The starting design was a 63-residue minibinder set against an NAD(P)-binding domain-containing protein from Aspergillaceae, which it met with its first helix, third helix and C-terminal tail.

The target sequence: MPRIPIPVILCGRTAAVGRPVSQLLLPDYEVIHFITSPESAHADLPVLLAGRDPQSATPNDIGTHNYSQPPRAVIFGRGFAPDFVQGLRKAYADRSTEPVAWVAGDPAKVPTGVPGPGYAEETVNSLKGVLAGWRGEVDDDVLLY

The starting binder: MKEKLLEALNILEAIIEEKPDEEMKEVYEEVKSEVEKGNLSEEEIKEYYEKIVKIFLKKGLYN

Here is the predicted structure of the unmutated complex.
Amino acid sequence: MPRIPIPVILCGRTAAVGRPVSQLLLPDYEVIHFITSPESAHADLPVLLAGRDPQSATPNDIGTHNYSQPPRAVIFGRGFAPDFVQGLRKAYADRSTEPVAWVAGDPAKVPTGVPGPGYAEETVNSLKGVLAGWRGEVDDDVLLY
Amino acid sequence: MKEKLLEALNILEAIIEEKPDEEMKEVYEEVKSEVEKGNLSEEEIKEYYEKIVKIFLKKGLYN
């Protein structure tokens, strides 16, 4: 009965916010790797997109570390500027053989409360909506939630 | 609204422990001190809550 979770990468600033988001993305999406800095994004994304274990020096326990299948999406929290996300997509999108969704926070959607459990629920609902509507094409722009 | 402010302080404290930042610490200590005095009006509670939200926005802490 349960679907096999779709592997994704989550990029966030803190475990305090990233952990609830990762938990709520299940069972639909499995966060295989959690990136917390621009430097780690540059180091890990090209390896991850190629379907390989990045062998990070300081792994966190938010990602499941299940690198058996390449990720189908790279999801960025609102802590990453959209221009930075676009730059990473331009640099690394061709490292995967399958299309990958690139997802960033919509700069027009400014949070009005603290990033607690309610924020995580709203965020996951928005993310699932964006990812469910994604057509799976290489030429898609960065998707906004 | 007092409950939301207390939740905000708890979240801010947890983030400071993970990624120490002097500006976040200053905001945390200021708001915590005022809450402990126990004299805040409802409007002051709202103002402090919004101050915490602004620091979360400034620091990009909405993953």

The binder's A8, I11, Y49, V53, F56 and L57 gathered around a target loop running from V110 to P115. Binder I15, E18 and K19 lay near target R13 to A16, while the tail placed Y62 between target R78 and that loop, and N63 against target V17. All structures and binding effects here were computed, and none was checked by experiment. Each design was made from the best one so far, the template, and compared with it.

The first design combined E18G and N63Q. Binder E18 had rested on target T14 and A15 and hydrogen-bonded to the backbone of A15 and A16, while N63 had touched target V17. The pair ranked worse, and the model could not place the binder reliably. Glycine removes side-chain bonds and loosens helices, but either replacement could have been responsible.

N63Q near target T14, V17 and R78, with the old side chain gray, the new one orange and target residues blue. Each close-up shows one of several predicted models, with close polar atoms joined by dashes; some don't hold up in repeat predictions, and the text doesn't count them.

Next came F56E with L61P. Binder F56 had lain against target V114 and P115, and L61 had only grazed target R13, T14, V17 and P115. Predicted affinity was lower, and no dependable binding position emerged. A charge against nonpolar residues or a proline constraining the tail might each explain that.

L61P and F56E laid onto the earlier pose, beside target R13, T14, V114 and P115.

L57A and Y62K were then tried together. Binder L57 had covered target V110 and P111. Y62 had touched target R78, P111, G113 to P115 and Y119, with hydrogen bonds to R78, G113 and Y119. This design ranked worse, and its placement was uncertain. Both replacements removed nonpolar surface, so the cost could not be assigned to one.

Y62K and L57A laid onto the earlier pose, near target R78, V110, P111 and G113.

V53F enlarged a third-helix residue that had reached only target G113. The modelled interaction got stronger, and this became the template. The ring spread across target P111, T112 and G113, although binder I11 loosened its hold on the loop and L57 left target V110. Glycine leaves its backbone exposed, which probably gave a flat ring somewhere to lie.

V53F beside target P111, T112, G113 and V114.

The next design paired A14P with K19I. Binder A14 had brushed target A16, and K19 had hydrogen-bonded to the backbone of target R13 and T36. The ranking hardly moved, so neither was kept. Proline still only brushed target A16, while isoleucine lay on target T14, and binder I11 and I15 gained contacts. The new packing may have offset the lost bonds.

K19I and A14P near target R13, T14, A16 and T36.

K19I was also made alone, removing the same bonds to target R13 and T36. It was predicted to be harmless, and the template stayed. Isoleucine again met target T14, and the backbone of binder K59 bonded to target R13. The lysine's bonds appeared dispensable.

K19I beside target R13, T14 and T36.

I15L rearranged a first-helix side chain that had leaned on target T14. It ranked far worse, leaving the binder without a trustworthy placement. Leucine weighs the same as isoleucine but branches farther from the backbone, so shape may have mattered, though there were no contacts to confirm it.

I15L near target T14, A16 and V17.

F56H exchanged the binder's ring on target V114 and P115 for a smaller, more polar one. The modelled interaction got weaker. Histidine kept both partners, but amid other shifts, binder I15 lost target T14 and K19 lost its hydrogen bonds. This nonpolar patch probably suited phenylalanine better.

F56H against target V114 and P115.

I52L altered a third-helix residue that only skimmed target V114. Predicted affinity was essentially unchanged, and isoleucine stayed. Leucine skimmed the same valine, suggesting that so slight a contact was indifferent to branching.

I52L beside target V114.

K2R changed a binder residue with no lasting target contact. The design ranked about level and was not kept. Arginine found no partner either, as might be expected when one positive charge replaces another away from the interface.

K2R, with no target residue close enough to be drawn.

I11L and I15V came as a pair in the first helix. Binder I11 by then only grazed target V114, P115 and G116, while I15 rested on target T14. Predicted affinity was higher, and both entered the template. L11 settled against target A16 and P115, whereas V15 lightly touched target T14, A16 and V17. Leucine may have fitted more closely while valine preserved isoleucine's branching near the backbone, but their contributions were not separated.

========

INSTRUCTIONS TO FOLLOW:
Each of the records is to be written out again without alteration.

TASK OUTPUT:
The starting design was a 63-residue minibinder set against an NAD(P)-binding domain-containing protein from Aspergillaceae, which it met with its first helix, third helix and C-terminal tail.

The target sequence: MPRIPIPVILCGRTAAVGRPVSQLLLPDYEVIHFITSPESAHADLPVLLAGRDPQSATPNDIGTHNYSQPPRAVIFGRGFAPDFVQGLRKAYADRSTEPVAWVAGDPAKVPTGVPGPGYAEETVNSLKGVLAGWRGEVDDDVLLY

The starting binder: MKEKLLEALNILEAIIEEKPDEEMKEVYEEVKSEVEKGNLSEEEIKEYYEKIVKIFLKKGLYN

Here is the predicted structure of the unmutated complex.
Amino acid sequence: MPRIPIPVILCGRTAAVGRPVSQLLLPDYEVIHFITSPESAHADLPVLLAGRDPQSATPNDIGTHNYSQPPRAVIFGRGFAPDFVQGLRKAYADRSTEPVAWVAGDPAKVPTGVPGPGYAEETVNSLKGVLAGWRGEVDDDVLLY
Amino acid sequence: MKEKLLEALNILEAIIEEKPDEEMKEVYEEVKSEVEKGNLSEEEIKEYYEKIVKIFLKKGLYN
């Protein structure tokens, strides 16, 4: 009965916010790797997109570390500027053989409360909506939630 | 609204422990001190809550 979770990468600033988001993305999406800095994004994304274990020096326990299948999406929290996300997509999108969704926070959607459990629920609902509507094409722009 | 402010302080404290930042610490200590005095009006509670939200926005802490 349960679907096999779709592997994704989550990029966030803190475990305090990233952990609830990762938990709520299940069972639909499995966060295989959690990136917390621009430097780690540059180091890990090209390896991850190629379907390989990045062998990070300081792994966190938010990602499941299940690198058996390449990720189908790279999801960025609102802590990453959209221009930075676009730059990473331009640099690394061709490292995967399958299309990958690139997802960033919509700069027009400014949070009005603290990033607690309610924020995580709203965020996951928005993310699932964006990812469910994604057509799976290489030429898609960065998707906004 | 007092409950939301207390939740905000708890979240801010947890983030400071993970990624120490002097500006976040200053905001945390200021708001915590005022809450402990126990004299805040409802409007002051709202103002402090919004101050915490602004620091979360400034620091990009909405993953």

The binder's A8, I11, Y49, V53, F56 and L57 gathered around a target loop running from V110 to P115. Binder I15, E18 and K19 lay near target R13 to A16, while the tail placed Y62 between target R78 and that loop, and N63 against target V17. All structures and binding effects here were computed, and none was checked by experiment. Each design was made from the best one so far, the template, and compared with it.

The first design combined E18G and N63Q. Binder E18 had rested on target T14 and A15 and hydrogen-bonded to the backbone of A15 and A16, while N63 had touched target V17. The pair ranked worse, and the model could not place the binder reliably. Glycine removes side-chain bonds and loosens helices, but either replacement could have been responsible.

N63Q near target T14, V17 and R78, with the old side chain gray, the new one orange and target residues blue. Each close-up shows one of several predicted models, with close polar atoms joined by dashes; some don't hold up in repeat predictions, and the text doesn't count them.

Next came F56E with L61P. Binder F56 had lain against target V114 and P115, and L61 had only grazed target R13, T14, V17 and P115. Predicted affinity was lower, and no dependable binding position emerged. A charge against nonpolar residues or a proline constraining the tail might each explain that.

L61P and F56E laid onto the earlier pose, beside target R13, T14, V114 and P115.

L57A and Y62K were then tried together. Binder L57 had covered target V110 and P111. Y62 had touched target R78, P111, G113 to P115 and Y119, with hydrogen bonds to R78, G113 and Y119. This design ranked worse, and its placement was uncertain. Both replacements removed nonpolar surface, so the cost could not be assigned to one.

Y62K and L57A laid onto the earlier pose, near target R78, V110, P111 and G113.

V53F enlarged a third-helix residue that had reached only target G113. The modelled interaction got stronger, and this became the template. The ring spread across target P111, T112 and G113, although binder I11 loosened its hold on the loop and L57 left target V110. Glycine leaves its backbone exposed, which probably gave a flat ring somewhere to lie.

V53F beside target P111, T112, G113 and V114.

The next design paired A14P with K19I. Binder A14 had brushed target A16, and K19 had hydrogen-bonded to the backbone of target R13 and T36. The ranking hardly moved, so neither was kept. Proline still only brushed target A16, while isoleucine lay on target T14, and binder I11 and I15 gained contacts. The new packing may have offset the lost bonds.

K19I and A14P near target R13, T14, A16 and T36.

K19I was also made alone, removing the same bonds to target R13 and T36. It was predicted to be harmless, and the template stayed. Isoleucine again met target T14, and the backbone of binder K59 bonded to target R13. The lysine's bonds appeared dispensable.

K19I beside target R13, T14 and T36.

I15L rearranged a first-helix side chain that had leaned on target T14. It ranked far worse, leaving the binder without a trustworthy placement. Leucine weighs the same as isoleucine but branches farther from the backbone, so shape may have mattered, though there were no contacts to confirm it.

I15L near target T14, A16 and V17.

F56H exchanged the binder's ring on target V114 and P115 for a smaller, more polar one. The modelled interaction got weaker. Histidine kept both partners, but amid other shifts, binder I15 lost target T14 and K19 lost its hydrogen bonds. This nonpolar patch probably suited phenylalanine better.

F56H against target V114 and P115.

I52L altered a third-helix residue that only skimmed target V114. Predicted affinity was essentially unchanged, and isoleucine stayed. Leucine skimmed the same valine, suggesting that so slight a contact was indifferent to branching.

I52L beside target V114.

K2R changed a binder residue with no lasting target contact. The design ranked about level and was not kept. Arginine found no partner either, as might be expected when one positive charge replaces another away from the interface.

K2R, with no target residue close enough to be drawn.

I11L and I15V came as a pair in the first helix. Binder I11 by then only grazed target V114, P115 and G116, while I15 rested on target T14. Predicted affinity was higher, and both entered the template. L11 settled against target A16 and P115, whereas V15 lightly touched target T14, A16 and V17. Leucine may have fitted more closely while valine preserved isoleucine's branching near the backbone, but their contributions were not separated.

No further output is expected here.